» WHAT IS NEEDED
Transcribe exactly the line in which "Close-up of S101D, with" occurs, plus every line that comes after it up to the end of the entries.

» RECORDS SHOWN
______

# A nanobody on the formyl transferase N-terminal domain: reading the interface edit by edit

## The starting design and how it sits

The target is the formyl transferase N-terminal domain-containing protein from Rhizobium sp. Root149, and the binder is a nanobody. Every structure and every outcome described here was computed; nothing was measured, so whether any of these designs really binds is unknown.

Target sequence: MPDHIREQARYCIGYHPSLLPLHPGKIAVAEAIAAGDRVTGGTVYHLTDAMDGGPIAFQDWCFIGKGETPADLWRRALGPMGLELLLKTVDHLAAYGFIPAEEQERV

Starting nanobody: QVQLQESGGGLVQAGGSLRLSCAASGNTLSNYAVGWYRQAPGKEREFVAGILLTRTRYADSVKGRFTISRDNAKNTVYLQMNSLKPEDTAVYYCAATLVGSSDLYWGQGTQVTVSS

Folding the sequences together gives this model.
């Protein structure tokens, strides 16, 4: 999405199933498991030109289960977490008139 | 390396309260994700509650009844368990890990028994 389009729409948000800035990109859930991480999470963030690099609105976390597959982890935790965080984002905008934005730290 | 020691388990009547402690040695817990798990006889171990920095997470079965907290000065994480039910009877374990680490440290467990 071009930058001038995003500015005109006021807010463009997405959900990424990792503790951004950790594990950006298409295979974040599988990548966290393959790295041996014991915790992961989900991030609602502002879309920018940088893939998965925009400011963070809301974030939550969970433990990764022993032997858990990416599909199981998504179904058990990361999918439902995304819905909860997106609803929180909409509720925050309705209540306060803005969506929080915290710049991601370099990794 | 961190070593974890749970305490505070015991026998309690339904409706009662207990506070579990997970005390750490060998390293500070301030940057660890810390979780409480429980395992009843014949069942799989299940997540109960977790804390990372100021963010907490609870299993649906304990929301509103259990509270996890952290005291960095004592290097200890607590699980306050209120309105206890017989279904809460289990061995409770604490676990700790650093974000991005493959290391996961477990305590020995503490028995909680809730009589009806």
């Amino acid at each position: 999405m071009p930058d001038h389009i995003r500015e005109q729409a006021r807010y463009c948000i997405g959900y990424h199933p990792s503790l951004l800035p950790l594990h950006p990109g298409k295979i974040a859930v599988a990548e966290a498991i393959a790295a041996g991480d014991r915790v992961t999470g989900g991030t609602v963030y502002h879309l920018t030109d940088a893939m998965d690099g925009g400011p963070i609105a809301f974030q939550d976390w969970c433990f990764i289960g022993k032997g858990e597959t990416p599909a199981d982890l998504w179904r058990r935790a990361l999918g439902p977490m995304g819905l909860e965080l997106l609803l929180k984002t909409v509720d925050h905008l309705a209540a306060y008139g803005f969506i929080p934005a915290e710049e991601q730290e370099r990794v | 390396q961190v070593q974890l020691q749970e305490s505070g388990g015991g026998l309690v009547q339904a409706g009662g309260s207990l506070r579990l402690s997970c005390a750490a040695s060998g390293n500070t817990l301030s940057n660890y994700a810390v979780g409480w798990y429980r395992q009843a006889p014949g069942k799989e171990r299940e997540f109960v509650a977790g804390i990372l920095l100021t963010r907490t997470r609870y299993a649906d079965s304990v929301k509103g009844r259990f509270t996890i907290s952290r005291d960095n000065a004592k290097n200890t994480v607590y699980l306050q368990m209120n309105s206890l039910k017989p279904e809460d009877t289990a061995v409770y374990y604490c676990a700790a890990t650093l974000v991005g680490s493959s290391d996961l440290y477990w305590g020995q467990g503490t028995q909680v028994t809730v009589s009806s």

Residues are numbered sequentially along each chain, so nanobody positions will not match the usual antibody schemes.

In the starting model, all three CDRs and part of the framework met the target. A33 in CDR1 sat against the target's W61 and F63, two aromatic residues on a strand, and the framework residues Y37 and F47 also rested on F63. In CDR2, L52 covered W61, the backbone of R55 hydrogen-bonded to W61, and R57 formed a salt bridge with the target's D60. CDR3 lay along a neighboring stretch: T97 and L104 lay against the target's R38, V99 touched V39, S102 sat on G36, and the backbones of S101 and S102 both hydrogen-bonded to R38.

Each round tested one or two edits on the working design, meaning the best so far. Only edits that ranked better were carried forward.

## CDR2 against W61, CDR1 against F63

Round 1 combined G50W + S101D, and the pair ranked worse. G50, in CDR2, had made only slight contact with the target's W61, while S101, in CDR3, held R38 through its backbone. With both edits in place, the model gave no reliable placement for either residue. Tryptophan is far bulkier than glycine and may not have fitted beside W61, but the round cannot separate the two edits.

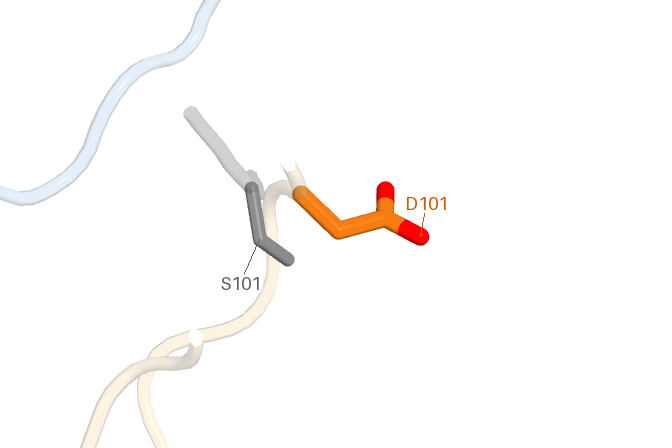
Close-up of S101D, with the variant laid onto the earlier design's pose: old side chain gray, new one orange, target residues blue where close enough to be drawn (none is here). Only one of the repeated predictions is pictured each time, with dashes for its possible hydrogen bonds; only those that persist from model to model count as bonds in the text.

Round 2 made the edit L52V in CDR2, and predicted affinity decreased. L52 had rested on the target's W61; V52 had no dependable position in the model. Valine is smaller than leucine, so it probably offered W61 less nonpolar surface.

______

» ANSWER SPACE
Close-up of S101D, with the variant laid onto the earlier design's pose: old side chain gray, new one orange, target residues blue where close enough to be drawn (none is here). Only one of the repeated predictions is pictured each time, with dashes for its possible hydrogen bonds; only those that persist from model to model count as bonds in the text.

Round 2 made the edit L52V in CDR2, and predicted affinity decreased. L52 had rested on the target's W61; V52 had no dependable position in the model. Valine is smaller than leucine, so it probably offered W61 less nonpolar surface.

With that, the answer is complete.